Shortage of affordable child care may have wider impact on Texas workforce, experts say

HOUSTON, Texas (KTRK) -- For the past two years, COVID-19 has loomed over families in the Houston area, and it seems that there will be no relief soon for those with young children. There is a shortage of early childhood care in Texas, which may significantly impact the workforce.

Experts from the Children at Risk non-profit organization held a virtual summit on Wednesday to discuss the impact of the challenges the workforce would face.

Early childhood educators work with children between zero to five years old. In Texas, the minimum wage for the profession is $10.15 an hour.

According to advocates, the pay is so inadequate that it ranks in the country's bottom 2% of professions.

"The way we fund K-12 is exactly how we ought to fund before kindergarten. Science shows us that 85% of brain development happens by age three," said Jim Spurlino, member of the national advisory council for the PN3 (Prenatal-to-3) Policy Impact Center.

"I wish it wasn't called child care because many public officials just don't get it. They think they think child care is babysitting. They don't understand that child care is early education."

Kim Kofron, director of early childhood care education with Children at Risk, says that brain development sets them up for a love of learning at a young age. "The brain development that happens in that age group for young children sets them up for a lifelong love of learning. It sets their brain and bodies up to enter kindergarten successfully and graduate high school and go to college."

There was already a shortage in affordable child care before the pandemic, said Kofron. Nearly half of Texas families were in a child care desert, meaning at least three children for one licensed child care slot.

After 2020, the number of child care providers dropped to 16%. In 2022, Texas' child care workforce is only at 84% of pre-pandemic levels.

Advocates say the average cost of child care for infants in Texas is $10,826, slightly higher than the average cost of public college tuition. Panelists at the summit expressed that early childhood educators need better pay.
"A talented workforce teacher can go to a fast food or convenience store and make double what they're making at the center," said Kofron. "That choice seems pretty easy to make."

In an interview with Kofron, ABC13 asked if the issue of low pay is up to the facility to address or is it a situation that goes deeper.

"Yeah, it's a deeper-rooted issue than that. We can't have 200 infants around as we can with college students. The ratio has to be lower to care and do a high-quality job," said Kofron. "The way our funding system works, it's really on our parents' backs who are paying. If you're a low-income family, you're even more strapped. It's this vicious cycle."

As a result, experts say several parents struggle to re-enter the workforce and continue their education. Kofron says there's a wider-scale economic impact from this issue.

"Texas is losing money as well. We are cutting ourselves short by not allowing all of our workforce to go back to work," Kofron said.

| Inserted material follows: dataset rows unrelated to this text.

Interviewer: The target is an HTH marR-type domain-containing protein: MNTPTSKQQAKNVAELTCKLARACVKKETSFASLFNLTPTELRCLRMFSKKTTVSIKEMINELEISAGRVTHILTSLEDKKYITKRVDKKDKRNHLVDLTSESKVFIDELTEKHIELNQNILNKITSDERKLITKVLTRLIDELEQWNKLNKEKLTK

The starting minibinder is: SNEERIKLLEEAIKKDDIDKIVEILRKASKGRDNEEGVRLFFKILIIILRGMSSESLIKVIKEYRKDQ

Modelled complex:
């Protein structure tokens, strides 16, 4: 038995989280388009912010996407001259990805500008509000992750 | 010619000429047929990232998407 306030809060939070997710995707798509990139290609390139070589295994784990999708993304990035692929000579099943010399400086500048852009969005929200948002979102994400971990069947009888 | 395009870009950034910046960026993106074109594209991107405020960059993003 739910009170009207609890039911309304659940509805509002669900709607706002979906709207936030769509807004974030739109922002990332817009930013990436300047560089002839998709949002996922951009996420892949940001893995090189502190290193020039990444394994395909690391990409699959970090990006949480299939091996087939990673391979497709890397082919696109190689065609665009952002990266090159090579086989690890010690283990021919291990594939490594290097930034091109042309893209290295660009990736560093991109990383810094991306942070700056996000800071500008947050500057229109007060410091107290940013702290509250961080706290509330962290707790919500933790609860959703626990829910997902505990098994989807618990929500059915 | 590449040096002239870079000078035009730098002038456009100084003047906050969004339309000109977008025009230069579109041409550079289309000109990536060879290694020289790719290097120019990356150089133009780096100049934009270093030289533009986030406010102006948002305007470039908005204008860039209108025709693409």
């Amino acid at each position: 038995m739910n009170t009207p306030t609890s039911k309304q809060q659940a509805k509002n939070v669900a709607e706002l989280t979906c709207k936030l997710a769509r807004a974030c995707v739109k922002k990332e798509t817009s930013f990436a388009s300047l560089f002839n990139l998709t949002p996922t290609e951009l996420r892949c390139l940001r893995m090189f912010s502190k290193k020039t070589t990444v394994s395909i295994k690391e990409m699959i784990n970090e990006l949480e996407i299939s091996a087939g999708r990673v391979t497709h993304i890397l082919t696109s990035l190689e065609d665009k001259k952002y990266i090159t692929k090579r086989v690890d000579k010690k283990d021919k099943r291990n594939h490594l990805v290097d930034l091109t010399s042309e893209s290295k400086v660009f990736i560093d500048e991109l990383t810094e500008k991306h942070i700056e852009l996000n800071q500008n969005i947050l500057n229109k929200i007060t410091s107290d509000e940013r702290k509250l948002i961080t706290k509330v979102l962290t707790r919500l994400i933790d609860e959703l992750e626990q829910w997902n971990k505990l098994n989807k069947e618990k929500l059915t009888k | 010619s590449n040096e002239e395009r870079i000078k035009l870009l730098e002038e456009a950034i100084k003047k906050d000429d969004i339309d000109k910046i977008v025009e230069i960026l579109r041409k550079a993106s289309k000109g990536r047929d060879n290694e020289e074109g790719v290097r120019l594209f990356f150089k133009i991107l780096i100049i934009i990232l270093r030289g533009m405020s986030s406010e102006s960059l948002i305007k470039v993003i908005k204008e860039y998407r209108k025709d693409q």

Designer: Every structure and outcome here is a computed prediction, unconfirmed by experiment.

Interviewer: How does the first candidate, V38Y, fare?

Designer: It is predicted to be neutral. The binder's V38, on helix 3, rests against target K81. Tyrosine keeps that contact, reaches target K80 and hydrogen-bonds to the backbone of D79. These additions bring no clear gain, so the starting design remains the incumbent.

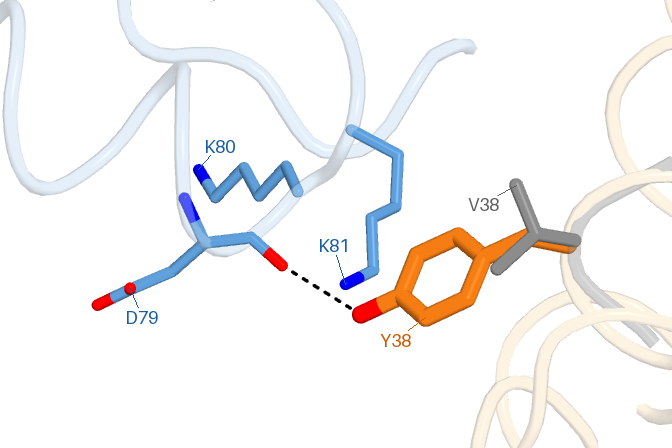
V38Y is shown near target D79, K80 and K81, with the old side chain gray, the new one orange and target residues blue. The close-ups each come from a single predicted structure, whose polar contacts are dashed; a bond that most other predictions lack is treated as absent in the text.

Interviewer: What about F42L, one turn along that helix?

The cost of child care is another dilemma that families are facing. Many can't afford it and are unable to return to the workforce. In comparison, this isn't necessarily a woman's issue; it disproportionately impacts women, said CEO of Workforce Solutions Borderplex, Leila Melendez.

"Women are more likely to work in service jobs that can't be done remotely. Women bear the brunt of child care responsibilities and are typically the first in the household to solve that child care need. They provide the care themselves rather than working in many cases," Melendez said. The state saw a 36% increase in parents leaving the workforce due to child care issues."

Last March, the federal government passed the American Rescue Plan Act in 2021, which partly provided funding to counties and states to distribute to early childhood care centers.

On Wednesday, Harris County Judge Lina Hidalgo tweeted that funding is still available to help child care centers stay afloat in this time of need.

However, experts say this is just a temporary band-aid and that we need to start thinking about what needs to be done to work towards a long-term solution.

"This is probably about mostly taxes and public policy. Things like tax credits for dependent care accounts, a tax credit for employer contributions to child care, raising the caps on pre-tax contributions, and advocating renewing the expanded Child Tax Credit, which recently expired," said Spurling. "Congress failed to renew it when it was proven to reduce child poverty by almost 30 percent. We can't let our public officials off the hook when they come up with a good idea and then fail to renew it."

"We need to change our mindset that care is not just for families. It's really for all of us. When we have children in high-quality centers, they will be better workers. When they get into that workforce 20 years from now, they will be taking care of us when we're in nursing homes," said Kofron. " I hope to see continued conversations and work across the aisle. This is a bipartisan issue. It affects families on both sides."